A coil spring 10 is installed inside the housing 7. One end of the strap 9 is fixed on the housing 7 and the other end is fixed on the coil spring 10. The strap 9 is wound or released under the action of the coil spring 10 to adjust the strap 9. The exposed length makes it easy to wear.

The above are only preferred embodiments of the present invention. It should be noted that those skilled in the art can also make several improvements and modifications without departing from the principles of the present invention.
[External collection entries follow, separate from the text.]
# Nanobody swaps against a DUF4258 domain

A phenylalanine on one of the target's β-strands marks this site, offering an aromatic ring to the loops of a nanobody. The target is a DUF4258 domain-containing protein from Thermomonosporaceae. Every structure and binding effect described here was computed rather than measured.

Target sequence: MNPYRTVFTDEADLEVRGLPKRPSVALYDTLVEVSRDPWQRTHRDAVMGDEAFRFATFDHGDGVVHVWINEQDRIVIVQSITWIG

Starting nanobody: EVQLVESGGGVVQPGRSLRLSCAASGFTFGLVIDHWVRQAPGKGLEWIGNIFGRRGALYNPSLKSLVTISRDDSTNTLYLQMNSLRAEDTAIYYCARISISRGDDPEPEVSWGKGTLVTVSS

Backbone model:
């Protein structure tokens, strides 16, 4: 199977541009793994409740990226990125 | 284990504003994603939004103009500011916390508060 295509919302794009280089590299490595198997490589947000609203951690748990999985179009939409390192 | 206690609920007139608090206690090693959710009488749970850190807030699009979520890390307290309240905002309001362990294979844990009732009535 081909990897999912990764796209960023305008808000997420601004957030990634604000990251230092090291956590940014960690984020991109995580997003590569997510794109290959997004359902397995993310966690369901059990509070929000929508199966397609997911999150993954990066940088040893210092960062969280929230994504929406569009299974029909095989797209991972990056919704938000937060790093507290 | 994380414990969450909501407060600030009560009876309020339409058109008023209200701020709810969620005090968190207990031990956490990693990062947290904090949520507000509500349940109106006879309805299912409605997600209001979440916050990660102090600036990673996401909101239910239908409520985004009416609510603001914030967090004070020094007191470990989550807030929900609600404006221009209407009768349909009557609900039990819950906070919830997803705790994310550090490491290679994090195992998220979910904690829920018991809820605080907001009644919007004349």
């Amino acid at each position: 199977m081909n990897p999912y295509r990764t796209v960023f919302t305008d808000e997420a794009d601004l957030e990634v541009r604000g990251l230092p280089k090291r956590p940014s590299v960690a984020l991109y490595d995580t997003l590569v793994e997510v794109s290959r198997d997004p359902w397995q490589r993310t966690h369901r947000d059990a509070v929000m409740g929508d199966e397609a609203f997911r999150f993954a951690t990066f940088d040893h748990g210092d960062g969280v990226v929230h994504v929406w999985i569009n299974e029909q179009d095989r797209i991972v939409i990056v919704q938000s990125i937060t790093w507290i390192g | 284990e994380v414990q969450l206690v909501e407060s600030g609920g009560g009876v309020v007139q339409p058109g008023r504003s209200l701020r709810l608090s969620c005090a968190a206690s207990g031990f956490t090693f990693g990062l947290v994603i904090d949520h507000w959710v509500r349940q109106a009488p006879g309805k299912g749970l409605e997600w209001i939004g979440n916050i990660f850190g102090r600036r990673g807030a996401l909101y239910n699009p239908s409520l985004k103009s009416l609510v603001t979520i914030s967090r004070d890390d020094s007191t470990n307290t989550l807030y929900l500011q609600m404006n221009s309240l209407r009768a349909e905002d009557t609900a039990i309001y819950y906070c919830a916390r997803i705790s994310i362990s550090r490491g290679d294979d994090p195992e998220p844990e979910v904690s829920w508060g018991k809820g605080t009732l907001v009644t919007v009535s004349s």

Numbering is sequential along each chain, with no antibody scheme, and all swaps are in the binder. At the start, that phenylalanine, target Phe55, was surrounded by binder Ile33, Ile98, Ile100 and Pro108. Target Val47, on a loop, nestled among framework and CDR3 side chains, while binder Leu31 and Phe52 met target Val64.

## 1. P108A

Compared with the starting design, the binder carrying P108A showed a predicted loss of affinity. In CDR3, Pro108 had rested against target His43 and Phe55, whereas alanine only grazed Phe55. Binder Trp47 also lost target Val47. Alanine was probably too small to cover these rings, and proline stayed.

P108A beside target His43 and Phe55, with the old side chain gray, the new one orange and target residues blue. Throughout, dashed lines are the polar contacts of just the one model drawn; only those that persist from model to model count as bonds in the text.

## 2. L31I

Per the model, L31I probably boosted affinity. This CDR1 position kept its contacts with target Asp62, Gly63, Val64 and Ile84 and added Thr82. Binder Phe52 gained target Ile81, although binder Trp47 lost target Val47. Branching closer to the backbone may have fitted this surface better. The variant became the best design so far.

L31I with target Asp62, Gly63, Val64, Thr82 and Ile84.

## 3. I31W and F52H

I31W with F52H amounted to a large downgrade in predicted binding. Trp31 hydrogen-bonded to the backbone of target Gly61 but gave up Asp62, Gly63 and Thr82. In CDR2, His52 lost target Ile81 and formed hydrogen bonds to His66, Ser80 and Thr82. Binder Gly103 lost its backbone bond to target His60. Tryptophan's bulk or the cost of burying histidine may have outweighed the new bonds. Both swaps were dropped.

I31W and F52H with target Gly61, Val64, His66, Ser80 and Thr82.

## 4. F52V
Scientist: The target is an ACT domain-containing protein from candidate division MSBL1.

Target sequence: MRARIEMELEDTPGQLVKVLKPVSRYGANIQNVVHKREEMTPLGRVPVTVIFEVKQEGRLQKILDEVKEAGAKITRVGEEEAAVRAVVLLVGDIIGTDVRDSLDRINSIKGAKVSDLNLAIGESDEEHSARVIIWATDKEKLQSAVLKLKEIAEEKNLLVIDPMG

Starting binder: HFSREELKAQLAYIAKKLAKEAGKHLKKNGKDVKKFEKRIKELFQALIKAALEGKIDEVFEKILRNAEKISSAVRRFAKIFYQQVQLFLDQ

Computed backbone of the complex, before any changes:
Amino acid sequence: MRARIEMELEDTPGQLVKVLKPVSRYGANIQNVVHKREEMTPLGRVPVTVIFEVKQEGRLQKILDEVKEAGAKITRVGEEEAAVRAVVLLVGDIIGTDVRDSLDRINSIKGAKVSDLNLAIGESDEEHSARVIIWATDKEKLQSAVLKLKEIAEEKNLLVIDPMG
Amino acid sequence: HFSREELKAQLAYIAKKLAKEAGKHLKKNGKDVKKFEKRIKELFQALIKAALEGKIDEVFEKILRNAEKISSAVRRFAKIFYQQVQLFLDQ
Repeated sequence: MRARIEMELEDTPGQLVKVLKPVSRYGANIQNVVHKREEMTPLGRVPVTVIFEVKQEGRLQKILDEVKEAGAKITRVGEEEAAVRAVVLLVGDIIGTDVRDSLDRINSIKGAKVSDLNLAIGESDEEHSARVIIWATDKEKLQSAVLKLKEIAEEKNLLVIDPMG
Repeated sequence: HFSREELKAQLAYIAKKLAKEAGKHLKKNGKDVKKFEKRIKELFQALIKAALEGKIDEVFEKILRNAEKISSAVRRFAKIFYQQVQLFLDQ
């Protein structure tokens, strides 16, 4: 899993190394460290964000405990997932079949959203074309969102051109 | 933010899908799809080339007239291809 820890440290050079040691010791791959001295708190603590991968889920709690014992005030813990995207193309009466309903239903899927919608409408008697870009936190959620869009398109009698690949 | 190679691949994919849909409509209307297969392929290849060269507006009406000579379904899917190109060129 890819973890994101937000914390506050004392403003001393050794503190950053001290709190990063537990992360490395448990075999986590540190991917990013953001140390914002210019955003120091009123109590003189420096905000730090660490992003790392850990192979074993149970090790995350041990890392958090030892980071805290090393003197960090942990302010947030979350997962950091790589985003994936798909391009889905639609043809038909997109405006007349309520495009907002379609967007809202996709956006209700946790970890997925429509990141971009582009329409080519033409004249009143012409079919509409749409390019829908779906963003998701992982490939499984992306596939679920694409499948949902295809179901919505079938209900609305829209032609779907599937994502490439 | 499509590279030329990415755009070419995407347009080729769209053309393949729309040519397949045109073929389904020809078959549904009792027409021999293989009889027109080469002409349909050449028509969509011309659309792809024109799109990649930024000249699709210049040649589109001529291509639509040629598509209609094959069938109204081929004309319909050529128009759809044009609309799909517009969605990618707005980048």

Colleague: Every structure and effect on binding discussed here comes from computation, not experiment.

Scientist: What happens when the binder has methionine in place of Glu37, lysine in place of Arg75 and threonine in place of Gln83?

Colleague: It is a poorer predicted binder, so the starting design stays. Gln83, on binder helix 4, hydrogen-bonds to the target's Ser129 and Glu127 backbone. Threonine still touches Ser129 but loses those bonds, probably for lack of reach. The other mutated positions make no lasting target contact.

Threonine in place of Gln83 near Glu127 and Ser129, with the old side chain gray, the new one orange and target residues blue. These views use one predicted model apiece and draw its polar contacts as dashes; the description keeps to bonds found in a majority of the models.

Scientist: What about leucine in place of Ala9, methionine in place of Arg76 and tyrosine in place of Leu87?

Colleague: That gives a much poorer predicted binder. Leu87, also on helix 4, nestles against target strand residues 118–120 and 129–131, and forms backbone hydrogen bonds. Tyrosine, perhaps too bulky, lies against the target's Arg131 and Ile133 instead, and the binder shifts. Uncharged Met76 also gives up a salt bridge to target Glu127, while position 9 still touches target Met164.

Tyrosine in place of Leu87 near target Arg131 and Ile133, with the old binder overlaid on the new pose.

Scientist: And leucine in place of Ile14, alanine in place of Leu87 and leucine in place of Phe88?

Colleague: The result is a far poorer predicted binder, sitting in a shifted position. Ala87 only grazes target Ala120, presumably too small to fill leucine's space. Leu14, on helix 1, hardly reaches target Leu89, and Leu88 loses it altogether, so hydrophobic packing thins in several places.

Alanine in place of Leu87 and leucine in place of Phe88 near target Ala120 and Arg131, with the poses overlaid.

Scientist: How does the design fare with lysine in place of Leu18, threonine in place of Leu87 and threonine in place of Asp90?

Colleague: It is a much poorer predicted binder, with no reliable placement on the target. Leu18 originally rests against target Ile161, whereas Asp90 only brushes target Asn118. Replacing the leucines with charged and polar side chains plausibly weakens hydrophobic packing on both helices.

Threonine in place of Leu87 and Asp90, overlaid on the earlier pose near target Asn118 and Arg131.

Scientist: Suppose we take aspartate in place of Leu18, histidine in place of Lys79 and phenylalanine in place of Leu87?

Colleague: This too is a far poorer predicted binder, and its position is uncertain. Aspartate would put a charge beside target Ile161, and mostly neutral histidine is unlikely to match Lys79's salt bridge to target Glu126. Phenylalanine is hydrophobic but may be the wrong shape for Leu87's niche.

These improvements and Retouching should also be considered within the scope of the present invention.

Claims (6)

1. A non-invasive blood glucose monitoring device, characterized in that: the device comprises a suction nozzle for collecting body fluid, an electronic detection module arranged in the suction nozzle and used for detecting the blood glucose value of the body fluid, and a negative pressure pump for providing negative pressure for the suction nozzle; the suction nozzle is communicated with the negative pressure pump through an air duct;

the negative pressure pump comprises a negative pressure stepping motor, a triangular rotor and a pump cavity; the triangular rotor is in driving connection with the negative pressure stepping motor through an eccentric shaft; the pump cavity consists of two chambers which are bilaterally symmetrical; the triangular rotor divides one of the chambers into a positive pressure area and a negative pressure area in the rotating process; the negative pressure area is communicated with the suction nozzle to provide negative pressure for the suction nozzle;

the suction nozzle comprises a horn-shaped collecting area contacted with skin, a detection area for accommodating an electronic detection module and a joint area connected with the air duct; the number of the suction nozzles is four, and an electronic detection module is arranged in each suction nozzle; the four suction nozzles are selectively communicated with the negative pressure pump through a communication selector;

the conduction selector comprises an annular first body and a second body driven to rotate by a stepping motor; the first body is communicated with the four suction nozzles through four air duct branch pipes; the second body is an L-shaped bent pipe, and an upper opening of the second body is rotationally connected with the main pipe of the airway; the lower opening of the second body is selectively communicated with a suction nozzle when rotating.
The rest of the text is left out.